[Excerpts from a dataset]
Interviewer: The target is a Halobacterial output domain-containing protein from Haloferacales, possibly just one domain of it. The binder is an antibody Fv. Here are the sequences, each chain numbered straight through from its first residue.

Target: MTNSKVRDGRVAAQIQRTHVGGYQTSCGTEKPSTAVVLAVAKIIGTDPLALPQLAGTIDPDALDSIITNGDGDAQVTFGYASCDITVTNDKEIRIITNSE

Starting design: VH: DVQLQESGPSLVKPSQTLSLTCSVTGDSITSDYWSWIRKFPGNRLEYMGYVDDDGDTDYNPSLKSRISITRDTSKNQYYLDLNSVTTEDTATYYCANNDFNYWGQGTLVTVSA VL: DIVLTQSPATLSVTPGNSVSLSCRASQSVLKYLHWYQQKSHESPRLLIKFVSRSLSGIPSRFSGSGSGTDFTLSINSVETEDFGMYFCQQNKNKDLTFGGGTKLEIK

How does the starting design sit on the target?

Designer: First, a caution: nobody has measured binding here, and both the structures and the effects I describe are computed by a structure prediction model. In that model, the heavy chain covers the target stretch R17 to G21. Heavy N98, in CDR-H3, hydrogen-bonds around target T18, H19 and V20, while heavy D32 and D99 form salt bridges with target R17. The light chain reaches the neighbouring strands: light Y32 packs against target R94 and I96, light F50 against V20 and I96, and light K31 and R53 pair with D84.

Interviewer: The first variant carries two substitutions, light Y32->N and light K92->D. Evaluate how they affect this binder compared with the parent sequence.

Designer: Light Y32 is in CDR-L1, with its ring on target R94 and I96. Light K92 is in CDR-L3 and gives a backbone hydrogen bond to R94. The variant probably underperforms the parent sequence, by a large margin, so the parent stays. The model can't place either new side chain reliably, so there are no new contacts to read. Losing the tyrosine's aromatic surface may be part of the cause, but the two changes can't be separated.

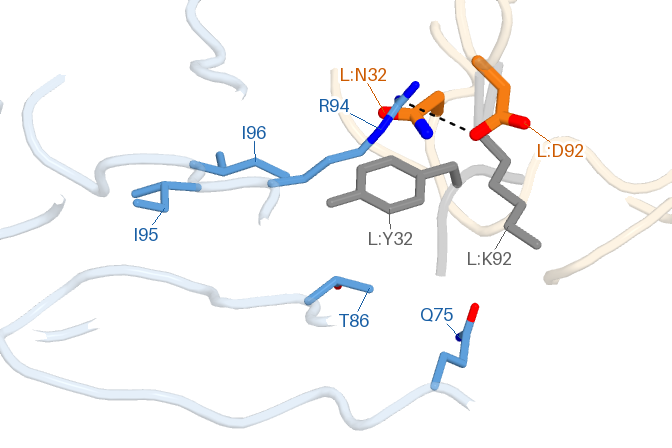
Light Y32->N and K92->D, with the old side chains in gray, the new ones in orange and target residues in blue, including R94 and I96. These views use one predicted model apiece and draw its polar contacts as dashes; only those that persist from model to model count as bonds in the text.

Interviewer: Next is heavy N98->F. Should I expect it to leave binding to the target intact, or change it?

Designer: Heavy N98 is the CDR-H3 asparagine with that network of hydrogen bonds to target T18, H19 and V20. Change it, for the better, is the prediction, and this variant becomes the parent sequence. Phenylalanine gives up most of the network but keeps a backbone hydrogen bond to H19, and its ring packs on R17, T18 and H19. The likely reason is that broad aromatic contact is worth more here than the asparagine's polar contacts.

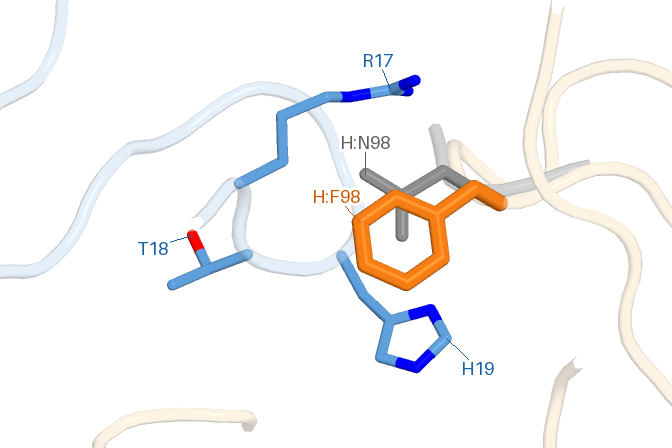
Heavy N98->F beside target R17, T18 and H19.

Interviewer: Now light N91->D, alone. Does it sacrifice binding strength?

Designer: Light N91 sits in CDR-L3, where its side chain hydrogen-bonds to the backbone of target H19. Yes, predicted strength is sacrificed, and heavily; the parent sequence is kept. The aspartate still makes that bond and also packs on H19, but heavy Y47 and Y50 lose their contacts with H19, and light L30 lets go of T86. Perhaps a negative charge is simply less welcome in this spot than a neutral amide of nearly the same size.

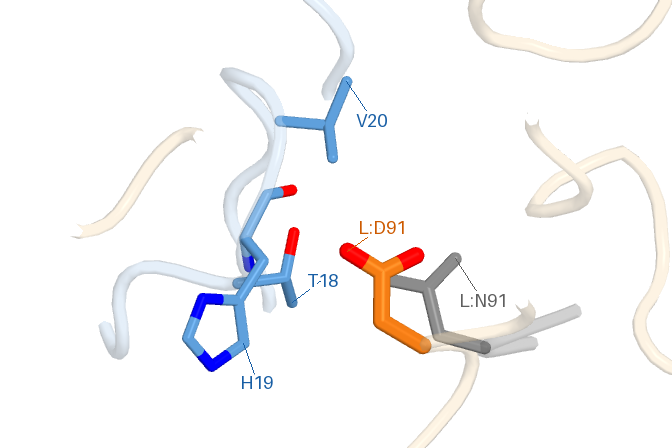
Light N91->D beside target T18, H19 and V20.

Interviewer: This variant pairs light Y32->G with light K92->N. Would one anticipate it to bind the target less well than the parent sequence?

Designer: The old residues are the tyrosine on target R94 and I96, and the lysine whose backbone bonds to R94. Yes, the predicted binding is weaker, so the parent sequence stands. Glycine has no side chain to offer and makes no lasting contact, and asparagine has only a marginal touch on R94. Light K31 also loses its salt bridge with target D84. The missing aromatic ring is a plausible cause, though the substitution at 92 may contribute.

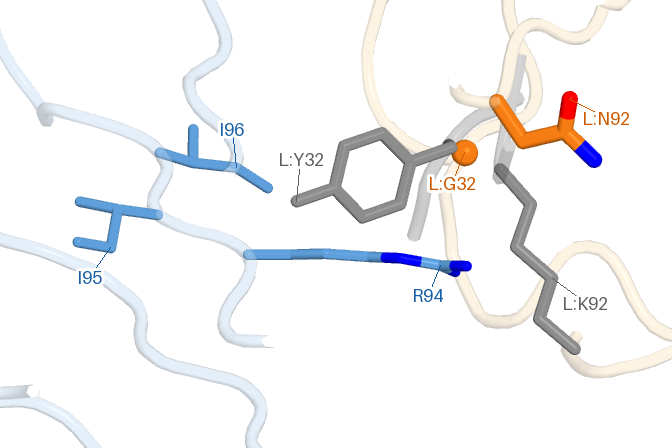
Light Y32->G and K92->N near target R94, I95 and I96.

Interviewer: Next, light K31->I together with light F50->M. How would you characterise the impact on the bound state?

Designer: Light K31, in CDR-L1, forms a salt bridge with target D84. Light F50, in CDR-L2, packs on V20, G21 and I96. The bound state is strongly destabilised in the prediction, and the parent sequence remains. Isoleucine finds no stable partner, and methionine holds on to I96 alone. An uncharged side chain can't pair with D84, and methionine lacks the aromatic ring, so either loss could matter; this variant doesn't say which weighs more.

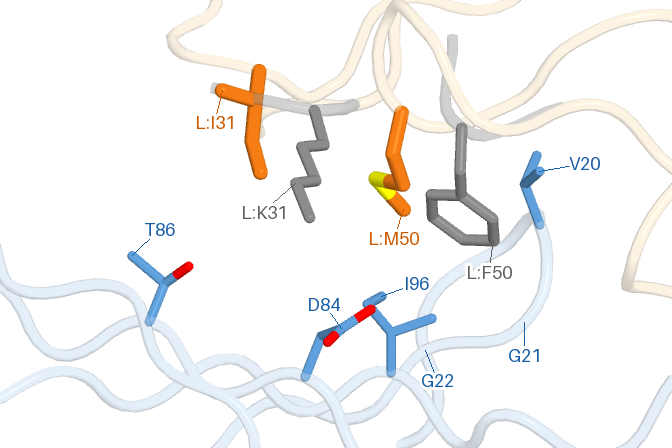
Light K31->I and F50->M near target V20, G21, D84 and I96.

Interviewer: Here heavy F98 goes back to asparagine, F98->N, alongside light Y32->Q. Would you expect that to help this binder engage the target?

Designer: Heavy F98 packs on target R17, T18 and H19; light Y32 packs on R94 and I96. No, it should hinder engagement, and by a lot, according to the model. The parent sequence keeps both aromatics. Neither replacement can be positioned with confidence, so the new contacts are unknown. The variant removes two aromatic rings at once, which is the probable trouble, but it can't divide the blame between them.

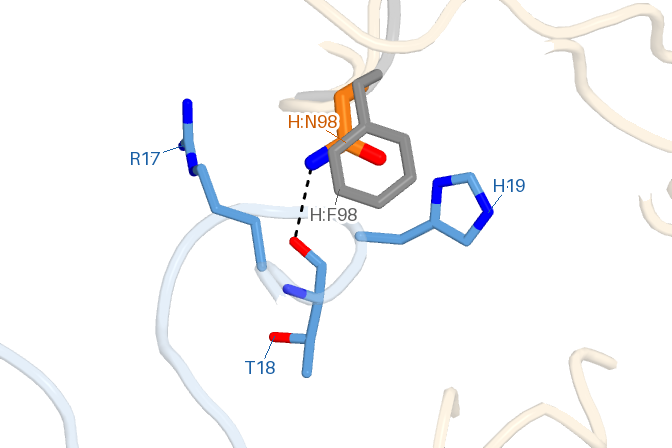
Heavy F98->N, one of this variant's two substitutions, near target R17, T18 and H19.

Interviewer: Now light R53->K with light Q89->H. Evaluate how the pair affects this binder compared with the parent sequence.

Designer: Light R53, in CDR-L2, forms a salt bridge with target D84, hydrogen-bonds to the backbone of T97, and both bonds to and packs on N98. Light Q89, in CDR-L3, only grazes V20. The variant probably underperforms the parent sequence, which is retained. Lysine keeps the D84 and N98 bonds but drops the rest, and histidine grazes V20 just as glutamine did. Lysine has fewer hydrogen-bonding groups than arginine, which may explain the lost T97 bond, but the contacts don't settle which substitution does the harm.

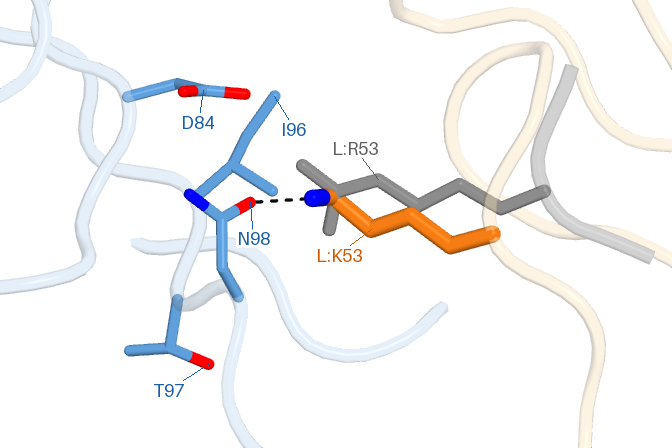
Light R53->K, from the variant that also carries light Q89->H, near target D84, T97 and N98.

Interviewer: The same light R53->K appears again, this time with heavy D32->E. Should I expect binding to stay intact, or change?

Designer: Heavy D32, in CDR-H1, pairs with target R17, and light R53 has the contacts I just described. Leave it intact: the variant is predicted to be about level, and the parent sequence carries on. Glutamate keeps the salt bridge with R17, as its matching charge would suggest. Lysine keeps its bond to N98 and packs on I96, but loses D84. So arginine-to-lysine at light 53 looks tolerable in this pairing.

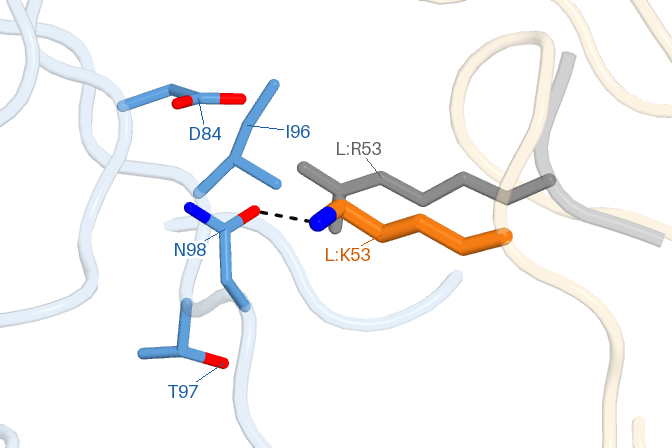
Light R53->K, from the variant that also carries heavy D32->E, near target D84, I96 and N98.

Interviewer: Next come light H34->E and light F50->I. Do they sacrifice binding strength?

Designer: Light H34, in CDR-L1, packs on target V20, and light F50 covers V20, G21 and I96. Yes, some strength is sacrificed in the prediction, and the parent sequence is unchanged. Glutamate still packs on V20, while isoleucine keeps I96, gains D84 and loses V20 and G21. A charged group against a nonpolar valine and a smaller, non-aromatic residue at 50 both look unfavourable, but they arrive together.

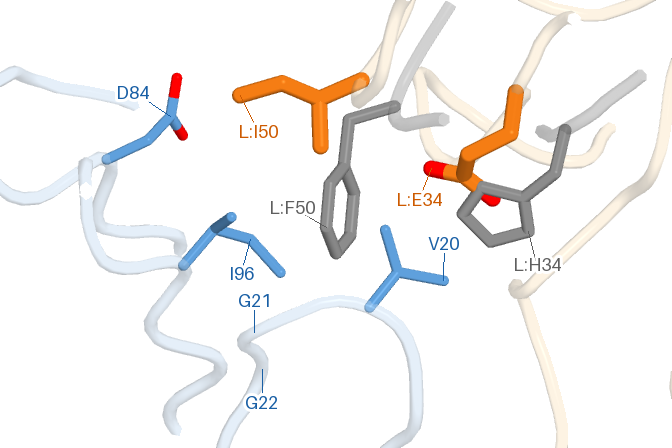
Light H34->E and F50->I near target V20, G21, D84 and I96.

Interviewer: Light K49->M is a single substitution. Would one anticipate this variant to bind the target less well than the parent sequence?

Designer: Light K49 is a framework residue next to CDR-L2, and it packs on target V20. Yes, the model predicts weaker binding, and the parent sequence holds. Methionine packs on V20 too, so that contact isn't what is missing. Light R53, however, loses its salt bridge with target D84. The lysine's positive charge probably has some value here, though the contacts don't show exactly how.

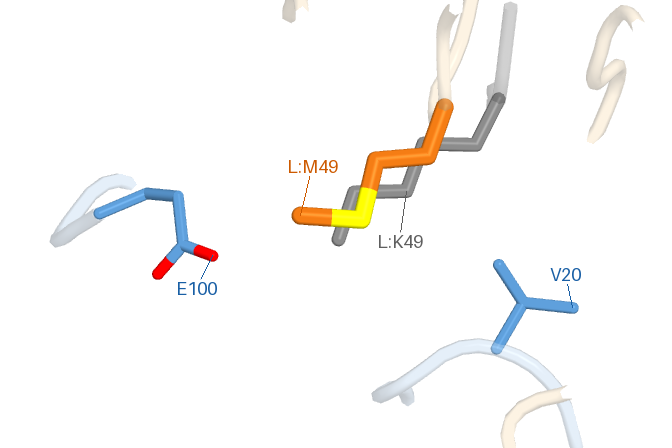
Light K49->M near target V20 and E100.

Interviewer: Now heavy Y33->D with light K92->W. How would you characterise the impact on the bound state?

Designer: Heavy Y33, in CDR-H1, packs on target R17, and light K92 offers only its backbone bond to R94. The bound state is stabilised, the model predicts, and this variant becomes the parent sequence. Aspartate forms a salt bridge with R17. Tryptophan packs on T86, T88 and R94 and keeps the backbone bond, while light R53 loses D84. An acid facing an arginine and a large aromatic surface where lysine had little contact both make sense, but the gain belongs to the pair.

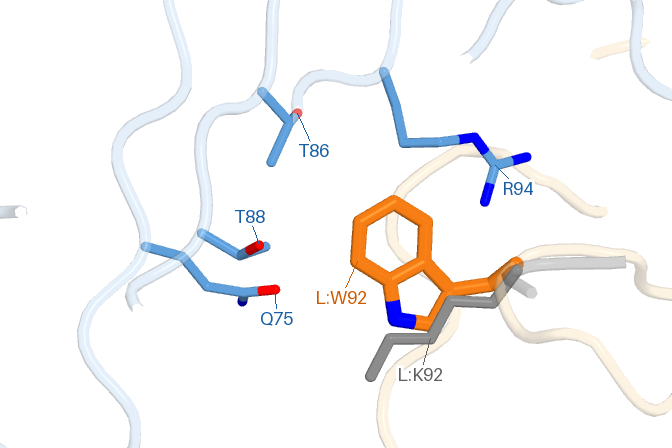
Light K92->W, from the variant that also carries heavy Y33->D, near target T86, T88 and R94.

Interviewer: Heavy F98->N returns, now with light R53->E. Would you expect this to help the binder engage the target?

TASK INSTRUCTIONS: Transcribe all of the lines above exactly as given. The pictures stay out.

RESPONSE AREA:
Interviewer: The target is a Halobacterial output domain-containing protein from Haloferacales, possibly just one domain of it. The binder is an antibody Fv. Here are the sequences, each chain numbered straight through from its first residue.

Target: MTNSKVRDGRVAAQIQRTHVGGYQTSCGTEKPSTAVVLAVAKIIGTDPLALPQLAGTIDPDALDSIITNGDGDAQVTFGYASCDITVTNDKEIRIITNSE

Starting design: VH: DVQLQESGPSLVKPSQTLSLTCSVTGDSITSDYWSWIRKFPGNRLEYMGYVDDDGDTDYNPSLKSRISITRDTSKNQYYLDLNSVTTEDTATYYCANNDFNYWGQGTLVTVSA VL: DIVLTQSPATLSVTPGNSVSLSCRASQSVLKYLHWYQQKSHESPRLLIKFVSRSLSGIPSRFSGSGSGTDFTLSINSVETEDFGMYFCQQNKNKDLTFGGGTKLEIK

How does the starting design sit on the target?

Designer: First, a caution: nobody has measured binding here, and both the structures and the effects I describe are computed by a structure prediction model. In that model, the heavy chain covers the target stretch R17 to G21. Heavy N98, in CDR-H3, hydrogen-bonds around target T18, H19 and V20, while heavy D32 and D99 form salt bridges with target R17. The light chain reaches the neighbouring strands: light Y32 packs against target R94 and I96, light F50 against V20 and I96, and light K31 and R53 pair with D84.

Interviewer: The first variant carries two substitutions, light Y32->N and light K92->D. Evaluate how they affect this binder compared with the parent sequence.

Designer: Light Y32 is in CDR-L1, with its ring on target R94 and I96. Light K92 is in CDR-L3 and gives a backbone hydrogen bond to R94. The variant probably underperforms the parent sequence, by a large margin, so the parent stays. The model can't place either new side chain reliably, so there are no new contacts to read. Losing the tyrosine's aromatic surface may be part of the cause, but the two changes can't be separated.

Light Y32->N and K92->D, with the old side chains in gray, the new ones in orange and target residues in blue, including R94 and I96. These views use one predicted model apiece and draw its polar contacts as dashes; only those that persist from model to model count as bonds in the text.

Interviewer: Next is heavy N98->F. Should I expect it to leave binding to the target intact, or change it?

Designer: Heavy N98 is the CDR-H3 asparagine with that network of hydrogen bonds to target T18, H19 and V20. Change it, for the better, is the prediction, and this variant becomes the parent sequence. Phenylalanine gives up most of the network but keeps a backbone hydrogen bond to H19, and its ring packs on R17, T18 and H19. The likely reason is that broad aromatic contact is worth more here than the asparagine's polar contacts.

Heavy N98->F beside target R17, T18 and H19.

Interviewer: Now light N91->D, alone. Does it sacrifice binding strength?

Designer: Light N91 sits in CDR-L3, where its side chain hydrogen-bonds to the backbone of target H19. Yes, predicted strength is sacrificed, and heavily; the parent sequence is kept. The aspartate still makes that bond and also packs on H19, but heavy Y47 and Y50 lose their contacts with H19, and light L30 lets go of T86. Perhaps a negative charge is simply less welcome in this spot than a neutral amide of nearly the same size.

Light N91->D beside target T18, H19 and V20.

Interviewer: This variant pairs light Y32->G with light K92->N. Would one anticipate it to bind the target less well than the parent sequence?

Designer: The old residues are the tyrosine on target R94 and I96, and the lysine whose backbone bonds to R94. Yes, the predicted binding is weaker, so the parent sequence stands. Glycine has no side chain to offer and makes no lasting contact, and asparagine has only a marginal touch on R94. Light K31 also loses its salt bridge with target D84. The missing aromatic ring is a plausible cause, though the substitution at 92 may contribute.

Light Y32->G and K92->N near target R94, I95 and I96.

Interviewer: Next, light K31->I together with light F50->M. How would you characterise the impact on the bound state?

Designer: Light K31, in CDR-L1, forms a salt bridge with target D84. Light F50, in CDR-L2, packs on V20, G21 and I96. The bound state is strongly destabilised in the prediction, and the parent sequence remains. Isoleucine finds no stable partner, and methionine holds on to I96 alone. An uncharged side chain can't pair with D84, and methionine lacks the aromatic ring, so either loss could matter; this variant doesn't say which weighs more.

Light K31->I and F50->M near target V20, G21, D84 and I96.

Interviewer: Here heavy F98 goes back to asparagine, F98->N, alongside light Y32->Q. Would you expect that to help this binder engage the target?

Designer: Heavy F98 packs on target R17, T18 and H19; light Y32 packs on R94 and I96. No, it should hinder engagement, and by a lot, according to the model. The parent sequence keeps both aromatics. Neither replacement can be positioned with confidence, so the new contacts are unknown. The variant removes two aromatic rings at once, which is the probable trouble, but it can't divide the blame between them.

Heavy F98->N, one of this variant's two substitutions, near target R17, T18 and H19.

Interviewer: Now light R53->K with light Q89->H. Evaluate how the pair affects this binder compared with the parent sequence.

Designer: Light R53, in CDR-L2, forms a salt bridge with target D84, hydrogen-bonds to the backbone of T97, and both bonds to and packs on N98. Light Q89, in CDR-L3, only grazes V20. The variant probably underperforms the parent sequence, which is retained. Lysine keeps the D84 and N98 bonds but drops the rest, and histidine grazes V20 just as glutamine did. Lysine has fewer hydrogen-bonding groups than arginine, which may explain the lost T97 bond, but the contacts don't settle which substitution does the harm.

Light R53->K, from the variant that also carries light Q89->H, near target D84, T97 and N98.

Interviewer: The same light R53->K appears again, this time with heavy D32->E. Should I expect binding to stay intact, or change?

Designer: Heavy D32, in CDR-H1, pairs with target R17, and light R53 has the contacts I just described. Leave it intact: the variant is predicted to be about level, and the parent sequence carries on. Glutamate keeps the salt bridge with R17, as its matching charge would suggest. Lysine keeps its bond to N98 and packs on I96, but loses D84. So arginine-to-lysine at light 53 looks tolerable in this pairing.

Light R53->K, from the variant that also carries heavy D32->E, near target D84, I96 and N98.

Interviewer: Next come light H34->E and light F50->I. Do they sacrifice binding strength?

Designer: Light H34, in CDR-L1, packs on target V20, and light F50 covers V20, G21 and I96. Yes, some strength is sacrificed in the prediction, and the parent sequence is unchanged. Glutamate still packs on V20, while isoleucine keeps I96, gains D84 and loses V20 and G21. A charged group against a nonpolar valine and a smaller, non-aromatic residue at 50 both look unfavourable, but they arrive together.

Light H34->E and F50->I near target V20, G21, D84 and I96.

Interviewer: Light K49->M is a single substitution. Would one anticipate this variant to bind the target less well than the parent sequence?

Designer: Light K49 is a framework residue next to CDR-L2, and it packs on target V20. Yes, the model predicts weaker binding, and the parent sequence holds. Methionine packs on V20 too, so that contact isn't what is missing. Light R53, however, loses its salt bridge with target D84. The lysine's positive charge probably has some value here, though the contacts don't show exactly how.

Light K49->M near target V20 and E100.

Interviewer: Now heavy Y33->D with light K92->W. How would you characterise the impact on the bound state?

Designer: Heavy Y33, in CDR-H1, packs on target R17, and light K92 offers only its backbone bond to R94. The bound state is stabilised, the model predicts, and this variant becomes the parent sequence. Aspartate forms a salt bridge with R17. Tryptophan packs on T86, T88 and R94 and keeps the backbone bond, while light R53 loses D84. An acid facing an arginine and a large aromatic surface where lysine had little contact both make sense, but the gain belongs to the pair.

Light K92->W, from the variant that also carries heavy Y33->D, near target T86, T88 and R94.

Interviewer: Heavy F98->N returns, now with light R53->E. Would you expect this to help the binder engage the target?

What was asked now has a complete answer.